Pejabat publik eselon satu ke atas diberi pengecualian karantina mandiri bagi pelaku perjalanan dari luar negeri. Pengecualian diberikan atas dasar pertimbangan tertentu.
Apalagi, karantina mandiri harus dilakukan dengan rentang waktu 10 hari evaluasi.
"Rekomendasi karantina mandiri itu tentunya diberikan kepada mereka dengan batasan-batasan. Seperti pertimbangan kedinasan," ujar Juru bicara vaksinasi COVID-19 Kementerian Kesehatan (Kemenkes), Siti Nadia Tarmizi di Jakarta, Rabu (15/12).
Menurutnya, setiap pelanggar ketentuan karantina akan ditindak tegas. Termasuk mengembalikannya ke tempat karantina. Jika pelaku karantina tidak kooperatif, maka dapat diberlakukan sanksi sebagaimana diatur dalam Pasal 14 Undang-Undang Wabah Penyakit Menular dan Pasal 93 Undang-Undang Karantina Kesehatan.
Aturan karantina mengacu pada SE Satgas COVID-19 nomor 25/2021 tentang protokol kesehatan perjalanan internasional pada masa pandemi COVID-19.
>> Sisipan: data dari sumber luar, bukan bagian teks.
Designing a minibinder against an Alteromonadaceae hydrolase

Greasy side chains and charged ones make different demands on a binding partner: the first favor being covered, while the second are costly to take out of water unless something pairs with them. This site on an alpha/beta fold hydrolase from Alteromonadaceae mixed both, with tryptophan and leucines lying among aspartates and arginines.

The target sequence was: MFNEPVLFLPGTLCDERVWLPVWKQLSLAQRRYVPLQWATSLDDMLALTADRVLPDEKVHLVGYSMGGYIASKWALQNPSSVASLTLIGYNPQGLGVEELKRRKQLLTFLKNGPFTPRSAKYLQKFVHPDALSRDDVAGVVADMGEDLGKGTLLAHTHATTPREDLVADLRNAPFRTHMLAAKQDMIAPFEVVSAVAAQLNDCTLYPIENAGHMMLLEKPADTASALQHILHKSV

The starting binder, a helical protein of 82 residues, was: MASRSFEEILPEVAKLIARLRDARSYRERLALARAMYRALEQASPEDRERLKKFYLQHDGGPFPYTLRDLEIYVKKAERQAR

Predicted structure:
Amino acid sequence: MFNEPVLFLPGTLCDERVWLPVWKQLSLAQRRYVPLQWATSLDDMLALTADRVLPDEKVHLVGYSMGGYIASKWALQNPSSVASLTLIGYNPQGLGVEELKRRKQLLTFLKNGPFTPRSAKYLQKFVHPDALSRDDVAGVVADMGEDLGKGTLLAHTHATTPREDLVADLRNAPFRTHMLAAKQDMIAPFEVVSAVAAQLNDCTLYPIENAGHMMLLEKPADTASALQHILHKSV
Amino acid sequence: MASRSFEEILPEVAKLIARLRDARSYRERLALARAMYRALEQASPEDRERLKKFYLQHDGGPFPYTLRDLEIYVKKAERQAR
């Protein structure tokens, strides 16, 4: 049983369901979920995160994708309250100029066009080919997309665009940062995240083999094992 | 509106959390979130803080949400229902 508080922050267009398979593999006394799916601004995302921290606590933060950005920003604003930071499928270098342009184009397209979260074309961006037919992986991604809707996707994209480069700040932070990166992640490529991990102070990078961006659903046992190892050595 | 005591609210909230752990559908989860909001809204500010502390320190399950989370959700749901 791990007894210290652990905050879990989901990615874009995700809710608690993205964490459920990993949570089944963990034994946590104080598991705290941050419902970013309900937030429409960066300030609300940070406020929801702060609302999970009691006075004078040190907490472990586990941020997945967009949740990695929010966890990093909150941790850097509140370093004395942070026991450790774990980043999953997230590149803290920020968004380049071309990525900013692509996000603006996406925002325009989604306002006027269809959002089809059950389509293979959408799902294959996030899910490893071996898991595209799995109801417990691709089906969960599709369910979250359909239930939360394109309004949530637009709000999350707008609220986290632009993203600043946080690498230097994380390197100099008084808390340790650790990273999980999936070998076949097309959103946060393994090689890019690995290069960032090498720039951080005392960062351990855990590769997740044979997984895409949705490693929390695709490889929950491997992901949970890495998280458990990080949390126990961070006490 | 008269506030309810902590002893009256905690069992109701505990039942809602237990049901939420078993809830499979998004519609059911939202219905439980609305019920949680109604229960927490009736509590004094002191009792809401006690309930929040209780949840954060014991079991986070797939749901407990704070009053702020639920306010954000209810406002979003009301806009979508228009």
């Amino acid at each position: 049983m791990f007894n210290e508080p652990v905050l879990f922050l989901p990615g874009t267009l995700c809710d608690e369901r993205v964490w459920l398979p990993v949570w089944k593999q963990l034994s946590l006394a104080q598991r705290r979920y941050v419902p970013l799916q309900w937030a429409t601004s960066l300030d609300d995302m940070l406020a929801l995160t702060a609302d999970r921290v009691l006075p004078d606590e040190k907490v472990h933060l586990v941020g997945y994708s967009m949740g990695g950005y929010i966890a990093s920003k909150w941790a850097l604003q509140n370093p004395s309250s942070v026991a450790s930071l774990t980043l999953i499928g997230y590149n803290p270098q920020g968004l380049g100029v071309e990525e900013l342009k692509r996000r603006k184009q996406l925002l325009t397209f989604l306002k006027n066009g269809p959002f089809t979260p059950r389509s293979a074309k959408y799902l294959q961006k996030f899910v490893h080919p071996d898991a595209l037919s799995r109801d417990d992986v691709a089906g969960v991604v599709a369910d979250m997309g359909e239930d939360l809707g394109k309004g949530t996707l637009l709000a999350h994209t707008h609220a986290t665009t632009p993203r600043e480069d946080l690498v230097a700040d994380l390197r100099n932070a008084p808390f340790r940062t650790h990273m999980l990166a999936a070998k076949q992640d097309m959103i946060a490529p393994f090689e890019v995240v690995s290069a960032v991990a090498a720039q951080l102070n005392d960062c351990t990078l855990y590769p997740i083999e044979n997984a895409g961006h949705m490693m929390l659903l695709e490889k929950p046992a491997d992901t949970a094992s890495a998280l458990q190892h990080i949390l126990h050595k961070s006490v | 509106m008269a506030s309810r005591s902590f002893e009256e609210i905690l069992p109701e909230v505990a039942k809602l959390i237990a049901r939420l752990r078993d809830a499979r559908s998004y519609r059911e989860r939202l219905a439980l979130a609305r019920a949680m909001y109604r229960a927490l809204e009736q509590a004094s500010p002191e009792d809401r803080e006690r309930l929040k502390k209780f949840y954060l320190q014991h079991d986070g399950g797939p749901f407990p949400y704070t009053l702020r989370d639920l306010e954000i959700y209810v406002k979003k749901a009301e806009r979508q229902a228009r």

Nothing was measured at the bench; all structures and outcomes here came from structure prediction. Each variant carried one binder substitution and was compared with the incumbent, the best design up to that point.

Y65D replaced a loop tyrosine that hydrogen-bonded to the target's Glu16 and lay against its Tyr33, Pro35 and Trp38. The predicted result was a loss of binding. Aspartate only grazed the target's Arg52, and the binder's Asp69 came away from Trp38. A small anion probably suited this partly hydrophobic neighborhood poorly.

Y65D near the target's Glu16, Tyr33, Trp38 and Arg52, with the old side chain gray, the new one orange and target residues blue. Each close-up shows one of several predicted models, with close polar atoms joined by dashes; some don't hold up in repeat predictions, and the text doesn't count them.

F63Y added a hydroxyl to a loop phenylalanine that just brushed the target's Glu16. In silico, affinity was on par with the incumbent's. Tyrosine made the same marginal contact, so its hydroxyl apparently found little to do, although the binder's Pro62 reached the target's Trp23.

"Berdasarkan aturan tersebut, seluruh WNI dan WNA yang baru saja tiba dari luar negeri wajib melakukan karantina 10 hari tanpa kecuali di fasilitas yang tersedia," imbuhnya.
Bagi WNI terdapat dua fasilitas yang disediakan. Yaitu dari pemerintah ataupun dengan biaya yang ditanggung secara mandiri. Sementara bagi WNA, karantina dilakukan sepenuhnya dengan biaya yang ditanggung oleh masing-masing pelaku perjalanan.
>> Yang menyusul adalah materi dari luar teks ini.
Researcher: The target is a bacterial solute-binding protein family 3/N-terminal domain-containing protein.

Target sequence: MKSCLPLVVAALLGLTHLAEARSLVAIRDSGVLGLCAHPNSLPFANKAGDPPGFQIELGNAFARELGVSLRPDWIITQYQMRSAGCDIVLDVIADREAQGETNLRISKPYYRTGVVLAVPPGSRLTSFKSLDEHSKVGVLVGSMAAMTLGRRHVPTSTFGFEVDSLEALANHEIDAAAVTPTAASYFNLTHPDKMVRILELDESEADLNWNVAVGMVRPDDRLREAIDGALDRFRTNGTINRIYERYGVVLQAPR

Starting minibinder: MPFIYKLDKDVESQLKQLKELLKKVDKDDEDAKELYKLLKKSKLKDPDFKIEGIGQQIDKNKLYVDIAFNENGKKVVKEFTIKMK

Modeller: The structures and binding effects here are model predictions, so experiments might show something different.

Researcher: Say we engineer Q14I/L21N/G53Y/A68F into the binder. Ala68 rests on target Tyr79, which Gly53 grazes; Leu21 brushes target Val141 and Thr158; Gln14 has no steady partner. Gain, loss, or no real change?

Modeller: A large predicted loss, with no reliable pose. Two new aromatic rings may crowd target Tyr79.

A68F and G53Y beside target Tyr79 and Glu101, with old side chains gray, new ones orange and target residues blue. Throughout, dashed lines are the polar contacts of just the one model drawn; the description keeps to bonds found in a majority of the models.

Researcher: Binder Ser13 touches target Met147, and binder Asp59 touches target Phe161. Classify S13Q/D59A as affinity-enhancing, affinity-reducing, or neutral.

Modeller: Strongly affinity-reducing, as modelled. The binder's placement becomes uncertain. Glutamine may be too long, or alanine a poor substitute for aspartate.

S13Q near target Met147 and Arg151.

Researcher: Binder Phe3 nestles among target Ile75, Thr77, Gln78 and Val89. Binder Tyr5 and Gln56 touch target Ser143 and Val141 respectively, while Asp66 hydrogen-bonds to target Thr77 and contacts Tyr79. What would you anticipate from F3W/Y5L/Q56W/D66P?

Pengecualian kewajiban karantina WNI dilakukan dalam keadaan mendesak bila memiliki kondisi kesehatan yang mengancam nyawa, membutuhkan perhatian khusus, serta kondisi kedukaan.
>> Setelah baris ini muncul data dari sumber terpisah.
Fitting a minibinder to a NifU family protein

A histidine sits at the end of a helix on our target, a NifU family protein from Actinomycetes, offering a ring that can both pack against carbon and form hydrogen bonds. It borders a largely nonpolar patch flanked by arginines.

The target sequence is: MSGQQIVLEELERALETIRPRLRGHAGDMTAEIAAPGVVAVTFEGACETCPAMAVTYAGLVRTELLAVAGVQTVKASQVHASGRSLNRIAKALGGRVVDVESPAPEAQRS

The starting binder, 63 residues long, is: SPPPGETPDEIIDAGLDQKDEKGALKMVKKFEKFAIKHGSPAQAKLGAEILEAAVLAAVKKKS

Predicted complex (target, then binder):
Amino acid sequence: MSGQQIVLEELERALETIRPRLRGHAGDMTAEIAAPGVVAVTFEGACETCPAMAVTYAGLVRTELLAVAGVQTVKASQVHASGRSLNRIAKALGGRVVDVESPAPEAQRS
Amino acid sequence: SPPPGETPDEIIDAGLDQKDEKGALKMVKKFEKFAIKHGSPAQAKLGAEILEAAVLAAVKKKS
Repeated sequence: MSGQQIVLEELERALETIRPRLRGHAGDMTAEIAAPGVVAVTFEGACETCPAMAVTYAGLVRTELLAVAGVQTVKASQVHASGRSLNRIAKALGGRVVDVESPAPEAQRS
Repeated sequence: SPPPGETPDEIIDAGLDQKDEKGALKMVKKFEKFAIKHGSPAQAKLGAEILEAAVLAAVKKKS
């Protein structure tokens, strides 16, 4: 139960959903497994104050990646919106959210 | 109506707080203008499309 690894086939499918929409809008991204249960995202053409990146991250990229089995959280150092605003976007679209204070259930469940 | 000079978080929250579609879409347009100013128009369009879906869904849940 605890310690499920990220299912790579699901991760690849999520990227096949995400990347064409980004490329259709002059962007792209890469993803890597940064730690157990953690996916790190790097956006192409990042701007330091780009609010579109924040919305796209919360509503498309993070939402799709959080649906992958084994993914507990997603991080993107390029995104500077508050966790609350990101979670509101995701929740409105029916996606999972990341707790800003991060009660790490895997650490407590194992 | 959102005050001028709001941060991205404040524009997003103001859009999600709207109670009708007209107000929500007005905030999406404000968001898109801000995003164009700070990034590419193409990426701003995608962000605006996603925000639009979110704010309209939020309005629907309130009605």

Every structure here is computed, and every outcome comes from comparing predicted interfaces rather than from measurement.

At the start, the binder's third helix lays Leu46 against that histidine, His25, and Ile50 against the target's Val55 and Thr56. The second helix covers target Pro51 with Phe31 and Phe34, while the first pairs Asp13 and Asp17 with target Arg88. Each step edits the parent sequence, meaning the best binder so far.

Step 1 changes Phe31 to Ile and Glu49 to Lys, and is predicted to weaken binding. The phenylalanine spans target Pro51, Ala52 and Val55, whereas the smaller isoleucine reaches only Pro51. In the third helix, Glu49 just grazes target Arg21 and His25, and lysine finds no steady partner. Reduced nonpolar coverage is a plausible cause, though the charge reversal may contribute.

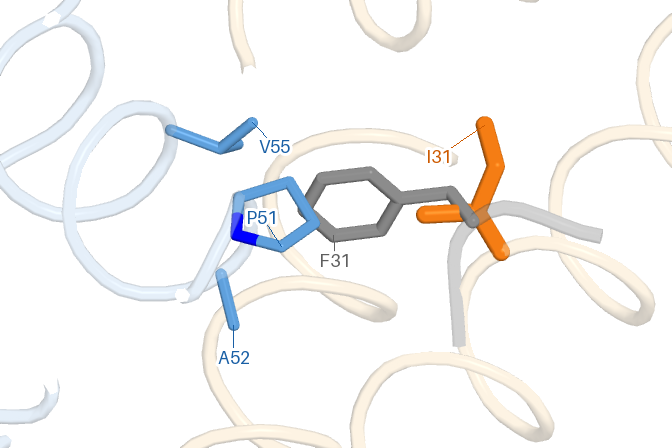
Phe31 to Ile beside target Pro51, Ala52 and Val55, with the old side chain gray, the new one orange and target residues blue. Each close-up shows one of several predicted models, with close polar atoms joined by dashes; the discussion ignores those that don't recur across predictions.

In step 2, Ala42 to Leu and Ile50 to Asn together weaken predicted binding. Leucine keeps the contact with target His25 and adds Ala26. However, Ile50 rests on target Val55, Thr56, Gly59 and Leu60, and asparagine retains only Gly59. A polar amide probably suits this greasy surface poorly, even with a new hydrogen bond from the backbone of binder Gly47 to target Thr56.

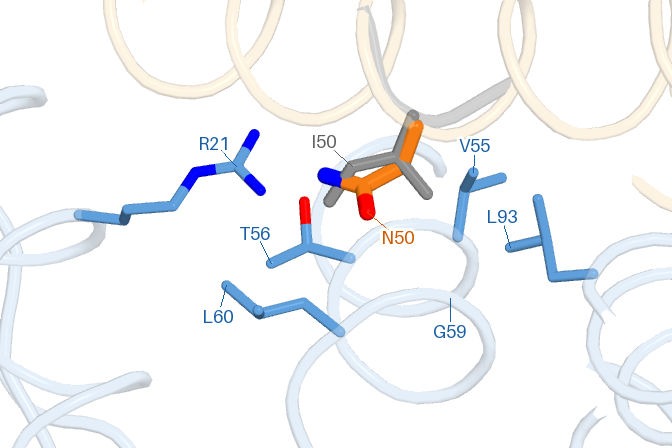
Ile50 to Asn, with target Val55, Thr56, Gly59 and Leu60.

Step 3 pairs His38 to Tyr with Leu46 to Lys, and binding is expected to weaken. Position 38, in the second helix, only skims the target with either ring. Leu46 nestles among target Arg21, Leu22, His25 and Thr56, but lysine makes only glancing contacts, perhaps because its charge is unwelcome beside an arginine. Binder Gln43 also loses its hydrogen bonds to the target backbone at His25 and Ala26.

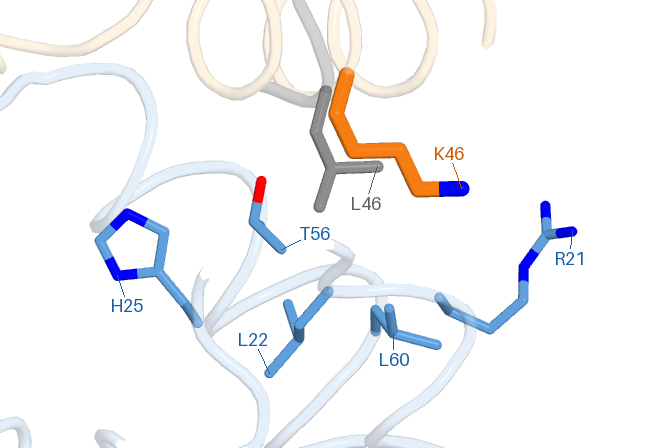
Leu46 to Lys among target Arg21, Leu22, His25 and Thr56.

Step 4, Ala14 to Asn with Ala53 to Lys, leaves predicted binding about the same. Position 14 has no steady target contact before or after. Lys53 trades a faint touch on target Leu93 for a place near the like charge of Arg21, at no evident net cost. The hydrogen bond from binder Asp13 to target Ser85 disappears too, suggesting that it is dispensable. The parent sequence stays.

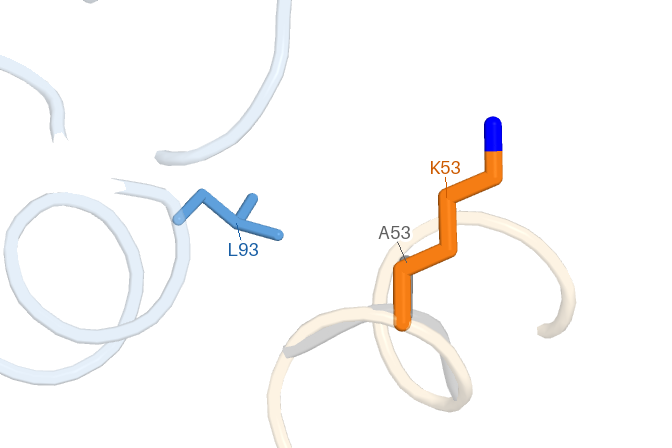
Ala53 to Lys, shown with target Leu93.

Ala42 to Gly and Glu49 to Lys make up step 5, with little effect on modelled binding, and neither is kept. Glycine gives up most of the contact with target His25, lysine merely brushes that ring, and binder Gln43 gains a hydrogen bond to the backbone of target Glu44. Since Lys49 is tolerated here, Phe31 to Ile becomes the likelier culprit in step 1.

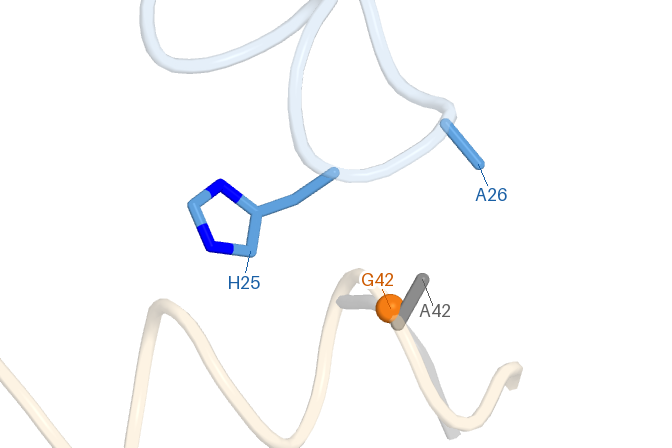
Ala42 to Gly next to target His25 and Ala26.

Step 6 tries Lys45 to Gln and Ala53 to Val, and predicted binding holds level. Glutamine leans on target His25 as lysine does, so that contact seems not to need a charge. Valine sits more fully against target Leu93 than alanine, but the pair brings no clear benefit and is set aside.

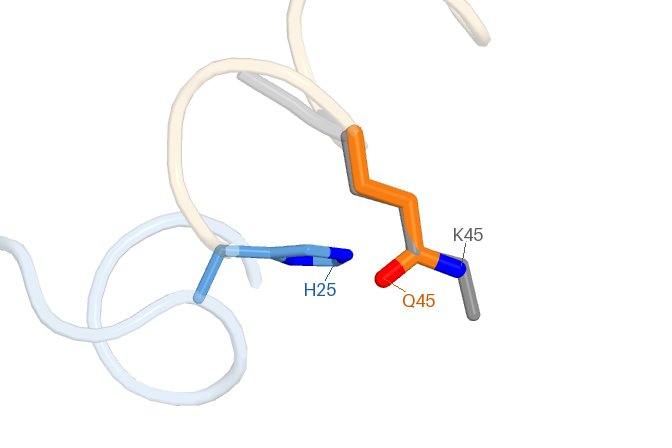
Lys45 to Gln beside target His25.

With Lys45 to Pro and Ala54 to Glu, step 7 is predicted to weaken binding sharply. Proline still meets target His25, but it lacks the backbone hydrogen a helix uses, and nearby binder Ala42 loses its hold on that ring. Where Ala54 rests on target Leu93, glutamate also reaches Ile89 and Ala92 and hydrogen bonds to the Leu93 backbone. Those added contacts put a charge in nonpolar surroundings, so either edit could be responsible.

"Menyikapi munculnya perkembangan varian baru Omicron dan mendekati masa libur Natal dan Tahun Baru, pemerintah mengimbau masyarakat untuk tetap waspada dengan cara memperketat protokol kesehatan menggunakan aplikasi PeduliLindungi dan segera divaksinasi," pungkas Nadia. (rh/zul)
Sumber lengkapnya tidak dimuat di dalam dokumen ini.